### Task requirements
Filter the entries that follow, copying every line in which the word "blue" appears.

** Records supplied follows **

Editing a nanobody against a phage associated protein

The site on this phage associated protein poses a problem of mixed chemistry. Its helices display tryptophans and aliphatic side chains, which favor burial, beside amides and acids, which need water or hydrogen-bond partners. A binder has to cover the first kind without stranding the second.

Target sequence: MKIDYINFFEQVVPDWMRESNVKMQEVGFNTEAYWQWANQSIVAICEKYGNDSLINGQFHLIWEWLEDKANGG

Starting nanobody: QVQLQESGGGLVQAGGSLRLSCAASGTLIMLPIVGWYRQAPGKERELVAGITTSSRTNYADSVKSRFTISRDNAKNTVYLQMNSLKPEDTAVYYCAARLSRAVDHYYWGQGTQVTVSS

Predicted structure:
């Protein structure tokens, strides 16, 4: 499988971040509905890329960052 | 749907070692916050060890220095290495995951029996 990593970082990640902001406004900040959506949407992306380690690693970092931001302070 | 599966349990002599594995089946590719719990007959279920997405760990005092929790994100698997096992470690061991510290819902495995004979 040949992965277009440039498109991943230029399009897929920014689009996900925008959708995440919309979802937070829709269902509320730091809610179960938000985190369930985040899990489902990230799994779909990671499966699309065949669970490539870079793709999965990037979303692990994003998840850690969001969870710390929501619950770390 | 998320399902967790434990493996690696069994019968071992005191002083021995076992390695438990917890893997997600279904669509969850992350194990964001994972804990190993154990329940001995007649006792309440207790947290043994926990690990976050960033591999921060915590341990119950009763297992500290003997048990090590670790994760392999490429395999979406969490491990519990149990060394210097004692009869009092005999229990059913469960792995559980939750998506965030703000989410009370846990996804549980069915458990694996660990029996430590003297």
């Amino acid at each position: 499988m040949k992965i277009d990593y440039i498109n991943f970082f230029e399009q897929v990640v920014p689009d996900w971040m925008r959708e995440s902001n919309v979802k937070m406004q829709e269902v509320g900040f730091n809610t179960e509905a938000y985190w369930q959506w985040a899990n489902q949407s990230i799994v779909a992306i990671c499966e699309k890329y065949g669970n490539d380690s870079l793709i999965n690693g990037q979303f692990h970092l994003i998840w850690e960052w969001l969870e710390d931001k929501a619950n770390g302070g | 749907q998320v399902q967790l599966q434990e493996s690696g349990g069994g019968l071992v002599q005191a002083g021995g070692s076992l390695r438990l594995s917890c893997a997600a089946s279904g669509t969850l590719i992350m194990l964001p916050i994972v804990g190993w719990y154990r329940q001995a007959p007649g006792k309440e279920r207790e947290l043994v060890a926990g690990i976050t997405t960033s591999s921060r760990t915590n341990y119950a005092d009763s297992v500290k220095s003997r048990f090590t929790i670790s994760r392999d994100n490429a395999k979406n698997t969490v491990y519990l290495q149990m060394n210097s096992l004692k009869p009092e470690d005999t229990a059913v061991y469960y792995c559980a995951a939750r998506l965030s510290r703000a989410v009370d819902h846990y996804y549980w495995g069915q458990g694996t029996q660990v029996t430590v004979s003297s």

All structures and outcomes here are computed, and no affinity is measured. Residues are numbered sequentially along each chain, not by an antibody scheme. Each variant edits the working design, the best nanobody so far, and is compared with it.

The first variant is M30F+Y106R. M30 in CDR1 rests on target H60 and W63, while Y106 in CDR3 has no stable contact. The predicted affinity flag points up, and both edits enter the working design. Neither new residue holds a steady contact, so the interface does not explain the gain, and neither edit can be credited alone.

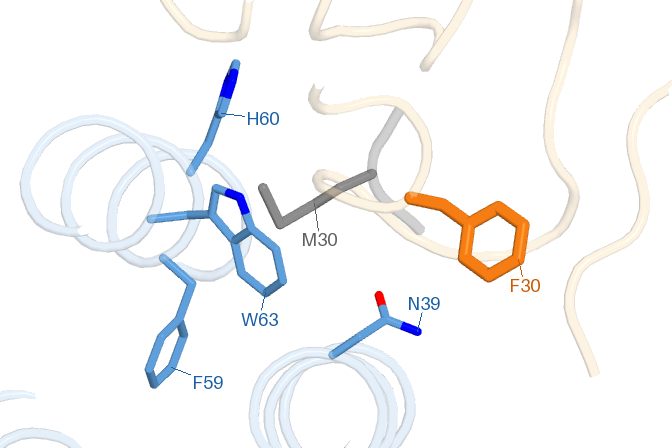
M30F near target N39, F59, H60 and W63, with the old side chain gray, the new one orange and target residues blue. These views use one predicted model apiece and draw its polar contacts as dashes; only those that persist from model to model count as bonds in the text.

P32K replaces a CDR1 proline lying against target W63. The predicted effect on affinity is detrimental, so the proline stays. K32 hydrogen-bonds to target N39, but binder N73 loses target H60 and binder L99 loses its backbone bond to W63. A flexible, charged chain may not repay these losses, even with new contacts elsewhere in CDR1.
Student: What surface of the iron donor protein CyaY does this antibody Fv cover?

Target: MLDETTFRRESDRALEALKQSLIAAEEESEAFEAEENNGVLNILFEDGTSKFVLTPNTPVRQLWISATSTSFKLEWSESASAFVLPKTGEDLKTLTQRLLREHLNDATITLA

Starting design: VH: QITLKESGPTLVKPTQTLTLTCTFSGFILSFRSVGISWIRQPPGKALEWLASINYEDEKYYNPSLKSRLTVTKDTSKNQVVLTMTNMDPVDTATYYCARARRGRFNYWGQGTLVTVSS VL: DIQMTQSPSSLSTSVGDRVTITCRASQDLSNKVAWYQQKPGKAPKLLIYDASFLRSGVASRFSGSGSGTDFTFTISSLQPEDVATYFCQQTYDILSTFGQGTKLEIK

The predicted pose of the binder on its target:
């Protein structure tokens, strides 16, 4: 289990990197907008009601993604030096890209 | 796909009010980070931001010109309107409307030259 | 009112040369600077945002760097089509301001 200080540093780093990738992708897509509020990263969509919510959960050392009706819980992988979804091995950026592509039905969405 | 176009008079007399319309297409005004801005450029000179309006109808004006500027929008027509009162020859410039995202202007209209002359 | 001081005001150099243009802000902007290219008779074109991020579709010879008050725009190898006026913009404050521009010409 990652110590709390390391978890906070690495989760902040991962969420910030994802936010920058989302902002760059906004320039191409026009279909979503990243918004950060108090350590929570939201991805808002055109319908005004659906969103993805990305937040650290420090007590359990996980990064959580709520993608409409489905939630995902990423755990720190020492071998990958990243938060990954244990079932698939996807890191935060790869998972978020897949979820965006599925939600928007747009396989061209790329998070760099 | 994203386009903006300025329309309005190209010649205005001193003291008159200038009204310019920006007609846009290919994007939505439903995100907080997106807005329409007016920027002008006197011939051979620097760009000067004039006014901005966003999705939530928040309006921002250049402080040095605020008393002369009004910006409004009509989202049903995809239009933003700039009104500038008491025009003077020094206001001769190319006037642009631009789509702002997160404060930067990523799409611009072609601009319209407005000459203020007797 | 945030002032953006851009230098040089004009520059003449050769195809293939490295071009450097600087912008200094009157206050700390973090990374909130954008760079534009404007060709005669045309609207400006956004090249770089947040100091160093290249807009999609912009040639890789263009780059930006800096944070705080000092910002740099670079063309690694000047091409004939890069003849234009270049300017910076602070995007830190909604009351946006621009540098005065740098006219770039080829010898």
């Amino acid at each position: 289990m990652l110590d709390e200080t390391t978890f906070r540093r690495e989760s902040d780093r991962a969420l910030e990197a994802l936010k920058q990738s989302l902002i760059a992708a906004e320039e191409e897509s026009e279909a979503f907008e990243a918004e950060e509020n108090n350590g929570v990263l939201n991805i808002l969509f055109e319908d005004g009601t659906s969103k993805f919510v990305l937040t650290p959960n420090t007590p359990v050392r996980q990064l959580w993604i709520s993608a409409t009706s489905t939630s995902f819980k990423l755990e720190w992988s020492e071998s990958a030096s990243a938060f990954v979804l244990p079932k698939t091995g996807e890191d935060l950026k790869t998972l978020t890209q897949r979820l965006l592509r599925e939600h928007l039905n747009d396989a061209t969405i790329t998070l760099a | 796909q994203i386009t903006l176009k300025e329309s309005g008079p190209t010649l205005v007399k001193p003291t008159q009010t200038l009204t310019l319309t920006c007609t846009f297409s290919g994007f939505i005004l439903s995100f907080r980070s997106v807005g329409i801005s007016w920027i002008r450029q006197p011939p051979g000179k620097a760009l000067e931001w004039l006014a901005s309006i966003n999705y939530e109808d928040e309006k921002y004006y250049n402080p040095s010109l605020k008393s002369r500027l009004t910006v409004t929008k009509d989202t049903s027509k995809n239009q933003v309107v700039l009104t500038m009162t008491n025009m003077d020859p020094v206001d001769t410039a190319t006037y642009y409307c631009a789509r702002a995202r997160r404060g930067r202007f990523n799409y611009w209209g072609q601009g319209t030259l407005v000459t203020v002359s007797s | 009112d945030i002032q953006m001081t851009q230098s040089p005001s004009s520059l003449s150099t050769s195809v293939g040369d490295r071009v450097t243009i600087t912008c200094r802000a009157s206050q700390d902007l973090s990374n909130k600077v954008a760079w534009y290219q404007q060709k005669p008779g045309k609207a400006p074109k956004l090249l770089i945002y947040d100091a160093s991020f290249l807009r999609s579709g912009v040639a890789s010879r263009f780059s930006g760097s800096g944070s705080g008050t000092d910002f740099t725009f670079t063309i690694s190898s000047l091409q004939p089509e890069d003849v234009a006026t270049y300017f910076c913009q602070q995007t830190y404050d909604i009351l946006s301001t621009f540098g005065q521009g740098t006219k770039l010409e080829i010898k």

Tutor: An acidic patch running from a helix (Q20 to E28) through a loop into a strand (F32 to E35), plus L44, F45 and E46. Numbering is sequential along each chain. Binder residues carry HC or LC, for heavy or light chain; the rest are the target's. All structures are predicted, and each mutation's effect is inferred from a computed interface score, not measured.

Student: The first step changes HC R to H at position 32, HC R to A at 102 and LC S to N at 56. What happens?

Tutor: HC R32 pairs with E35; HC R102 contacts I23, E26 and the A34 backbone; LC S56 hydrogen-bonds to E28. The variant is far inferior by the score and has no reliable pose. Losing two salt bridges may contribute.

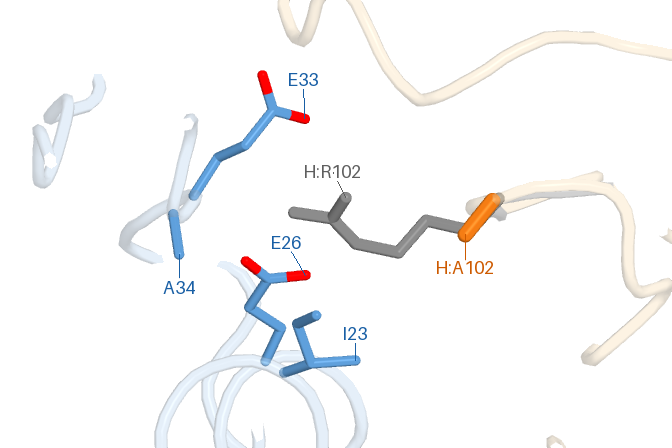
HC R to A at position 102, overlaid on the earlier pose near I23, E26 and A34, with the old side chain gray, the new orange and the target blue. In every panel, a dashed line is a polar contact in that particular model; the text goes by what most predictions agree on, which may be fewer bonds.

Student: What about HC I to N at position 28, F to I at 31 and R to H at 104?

** End of Records supplied **

### Answer area
M30F near target N39, F59, H60 and W63, with the old side chain gray, the new one orange and target residues blue. These views use one predicted model apiece and draw its polar contacts as dashes; only those that persist from model to model count as bonds in the text.
HC R to A at position 102, overlaid on the earlier pose near I23, E26 and A34, with the old side chain gray, the new orange and the target blue. In every panel, a dashed line is a polar contact in that particular model; the text goes by what most predictions agree on, which may be fewer bonds.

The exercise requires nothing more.